### DATA TO PROCESS
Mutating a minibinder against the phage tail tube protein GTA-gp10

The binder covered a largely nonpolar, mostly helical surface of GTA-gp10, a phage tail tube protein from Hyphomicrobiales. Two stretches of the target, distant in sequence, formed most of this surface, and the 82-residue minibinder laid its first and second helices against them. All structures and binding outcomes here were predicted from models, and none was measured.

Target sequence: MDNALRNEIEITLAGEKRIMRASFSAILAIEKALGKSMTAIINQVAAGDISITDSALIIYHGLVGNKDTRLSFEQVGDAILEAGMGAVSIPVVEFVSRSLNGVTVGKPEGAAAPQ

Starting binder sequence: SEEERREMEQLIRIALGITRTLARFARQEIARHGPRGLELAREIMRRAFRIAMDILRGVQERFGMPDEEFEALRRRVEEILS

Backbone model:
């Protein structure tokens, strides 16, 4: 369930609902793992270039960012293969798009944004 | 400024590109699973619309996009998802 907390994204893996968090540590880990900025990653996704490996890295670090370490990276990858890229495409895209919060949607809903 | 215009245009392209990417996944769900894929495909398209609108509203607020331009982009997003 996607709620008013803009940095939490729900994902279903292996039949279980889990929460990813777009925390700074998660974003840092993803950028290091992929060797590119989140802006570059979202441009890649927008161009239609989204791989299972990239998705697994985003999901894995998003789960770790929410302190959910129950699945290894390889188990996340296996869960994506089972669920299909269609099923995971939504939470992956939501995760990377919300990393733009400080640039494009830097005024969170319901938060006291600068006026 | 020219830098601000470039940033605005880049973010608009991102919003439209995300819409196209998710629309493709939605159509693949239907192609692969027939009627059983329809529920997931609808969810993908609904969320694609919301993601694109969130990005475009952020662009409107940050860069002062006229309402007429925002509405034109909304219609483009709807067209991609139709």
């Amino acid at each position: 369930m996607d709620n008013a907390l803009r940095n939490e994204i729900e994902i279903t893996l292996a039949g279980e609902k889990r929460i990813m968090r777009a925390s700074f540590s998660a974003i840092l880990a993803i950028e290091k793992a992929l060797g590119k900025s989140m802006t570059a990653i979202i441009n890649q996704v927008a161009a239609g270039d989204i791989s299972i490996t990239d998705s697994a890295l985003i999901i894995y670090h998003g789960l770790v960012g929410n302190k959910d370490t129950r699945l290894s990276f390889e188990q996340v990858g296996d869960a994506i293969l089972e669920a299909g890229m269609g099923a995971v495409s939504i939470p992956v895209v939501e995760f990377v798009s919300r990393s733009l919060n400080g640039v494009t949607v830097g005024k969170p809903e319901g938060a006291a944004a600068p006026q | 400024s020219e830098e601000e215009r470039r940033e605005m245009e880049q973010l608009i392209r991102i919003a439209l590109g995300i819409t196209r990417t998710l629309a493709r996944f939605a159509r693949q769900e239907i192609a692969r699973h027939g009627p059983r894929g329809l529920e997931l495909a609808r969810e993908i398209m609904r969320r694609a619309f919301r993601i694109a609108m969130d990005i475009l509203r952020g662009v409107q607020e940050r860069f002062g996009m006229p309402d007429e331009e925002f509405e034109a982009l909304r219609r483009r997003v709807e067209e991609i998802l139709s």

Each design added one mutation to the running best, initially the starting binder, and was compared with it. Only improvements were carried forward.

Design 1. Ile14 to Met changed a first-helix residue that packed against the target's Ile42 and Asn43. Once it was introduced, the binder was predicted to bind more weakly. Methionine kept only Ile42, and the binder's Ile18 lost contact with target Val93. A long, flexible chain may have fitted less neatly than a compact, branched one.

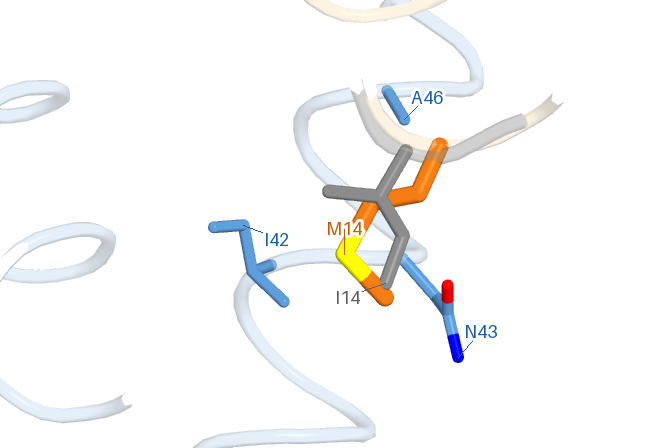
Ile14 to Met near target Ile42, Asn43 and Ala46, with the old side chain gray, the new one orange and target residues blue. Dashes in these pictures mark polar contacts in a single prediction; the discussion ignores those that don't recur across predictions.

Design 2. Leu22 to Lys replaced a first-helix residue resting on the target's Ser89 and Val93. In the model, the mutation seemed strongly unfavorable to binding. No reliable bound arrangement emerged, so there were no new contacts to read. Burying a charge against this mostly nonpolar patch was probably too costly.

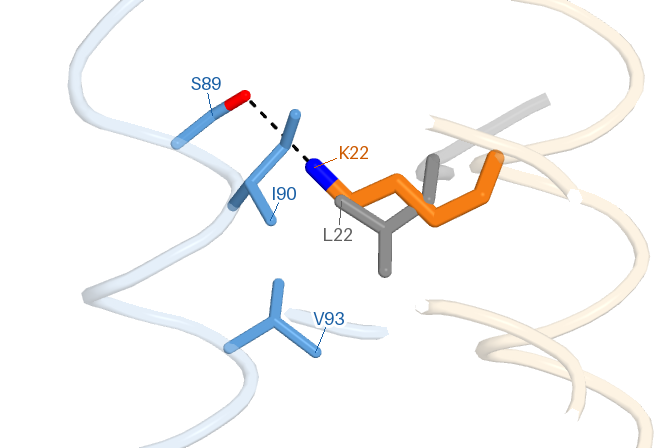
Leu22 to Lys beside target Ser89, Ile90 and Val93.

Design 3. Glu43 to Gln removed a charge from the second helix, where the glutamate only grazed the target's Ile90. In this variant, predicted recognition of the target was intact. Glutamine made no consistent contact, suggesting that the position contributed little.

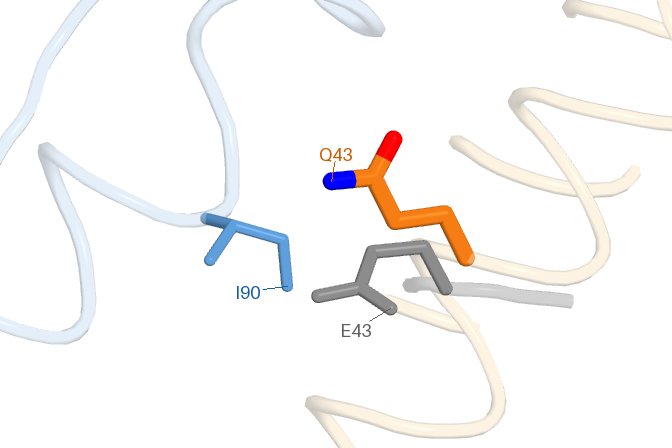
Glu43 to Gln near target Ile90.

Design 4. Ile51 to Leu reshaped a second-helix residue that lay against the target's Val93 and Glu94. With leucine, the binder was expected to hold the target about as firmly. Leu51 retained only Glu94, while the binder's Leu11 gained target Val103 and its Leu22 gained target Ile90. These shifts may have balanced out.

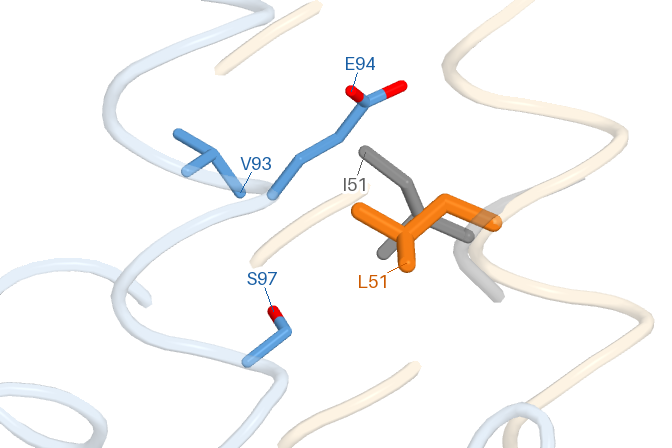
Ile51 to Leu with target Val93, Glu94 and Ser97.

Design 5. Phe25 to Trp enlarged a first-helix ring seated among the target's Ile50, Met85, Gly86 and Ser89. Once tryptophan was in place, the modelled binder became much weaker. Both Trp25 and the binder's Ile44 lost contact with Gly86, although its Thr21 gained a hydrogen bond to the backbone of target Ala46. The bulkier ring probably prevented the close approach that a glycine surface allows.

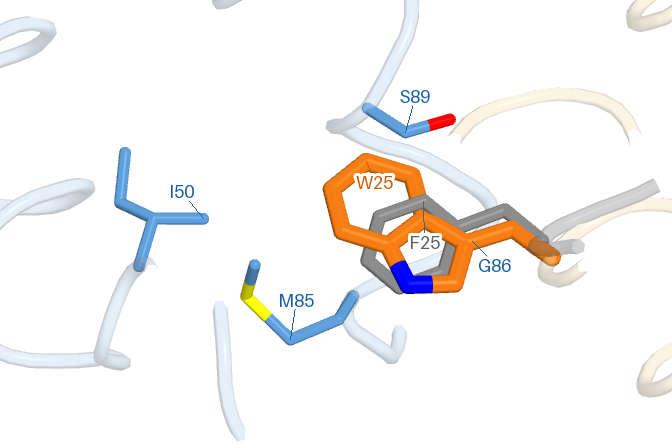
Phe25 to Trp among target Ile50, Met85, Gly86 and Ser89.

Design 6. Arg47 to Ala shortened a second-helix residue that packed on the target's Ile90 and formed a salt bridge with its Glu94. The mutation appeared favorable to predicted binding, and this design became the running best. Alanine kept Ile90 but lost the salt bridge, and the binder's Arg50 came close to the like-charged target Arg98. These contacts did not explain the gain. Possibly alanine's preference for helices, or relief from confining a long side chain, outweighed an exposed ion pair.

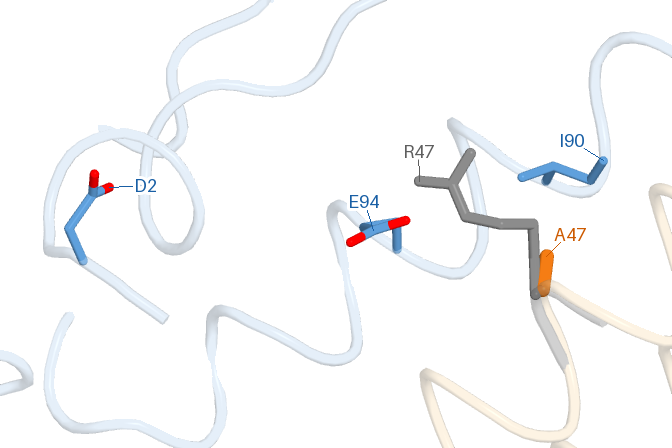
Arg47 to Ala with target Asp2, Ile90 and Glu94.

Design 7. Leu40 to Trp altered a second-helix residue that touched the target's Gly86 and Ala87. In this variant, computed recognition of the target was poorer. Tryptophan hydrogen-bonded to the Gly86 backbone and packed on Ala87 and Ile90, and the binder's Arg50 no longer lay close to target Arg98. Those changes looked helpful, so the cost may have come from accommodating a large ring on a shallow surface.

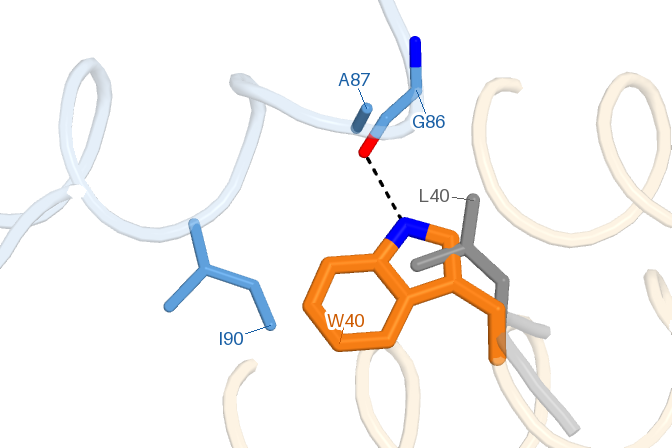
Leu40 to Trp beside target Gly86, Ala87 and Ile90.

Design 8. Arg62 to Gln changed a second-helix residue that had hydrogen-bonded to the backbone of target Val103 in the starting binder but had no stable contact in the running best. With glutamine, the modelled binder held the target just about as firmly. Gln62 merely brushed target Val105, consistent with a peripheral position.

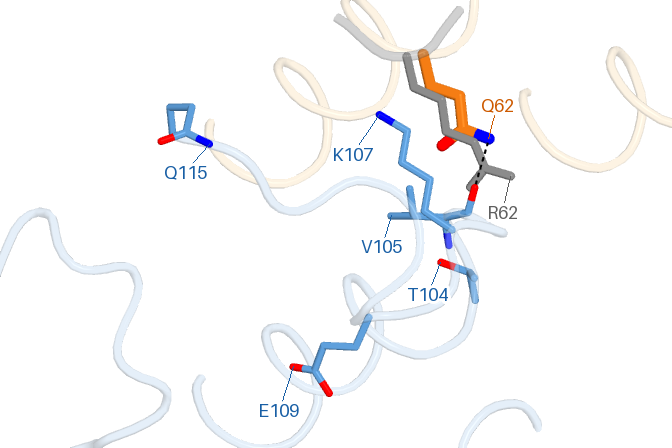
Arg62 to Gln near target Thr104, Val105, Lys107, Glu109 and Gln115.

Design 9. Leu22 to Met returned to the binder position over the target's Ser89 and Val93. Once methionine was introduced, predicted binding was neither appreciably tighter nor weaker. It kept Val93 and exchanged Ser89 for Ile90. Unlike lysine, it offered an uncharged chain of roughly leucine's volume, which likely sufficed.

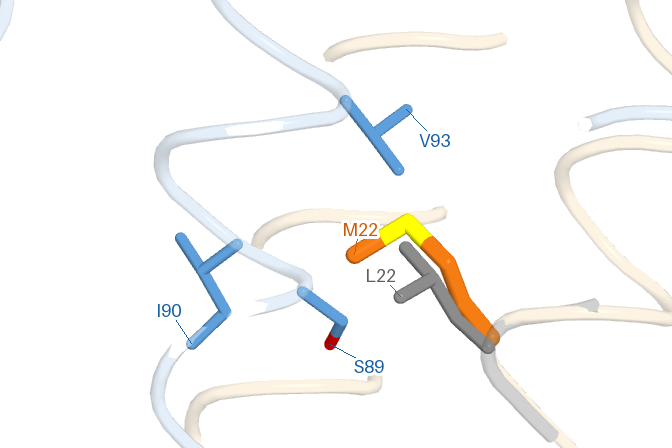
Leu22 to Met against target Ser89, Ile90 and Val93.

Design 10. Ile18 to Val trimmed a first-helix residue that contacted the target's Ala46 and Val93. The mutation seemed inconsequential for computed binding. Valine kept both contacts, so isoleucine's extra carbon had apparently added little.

### EXERCISE DETAILS
Scan the data for lines containing "tube" and copy all of them.

### PROBLEM SOLUTION
Mutating a minibinder against the phage tail tube protein GTA-gp10
The binder covered a largely nonpolar, mostly helical surface of GTA-gp10, a phage tail tube protein from Hyphomicrobiales. Two stretches of the target, distant in sequence, formed most of this surface, and the 82-residue minibinder laid its first and second helices against them. All structures and binding outcomes here were predicted from models, and none was measured.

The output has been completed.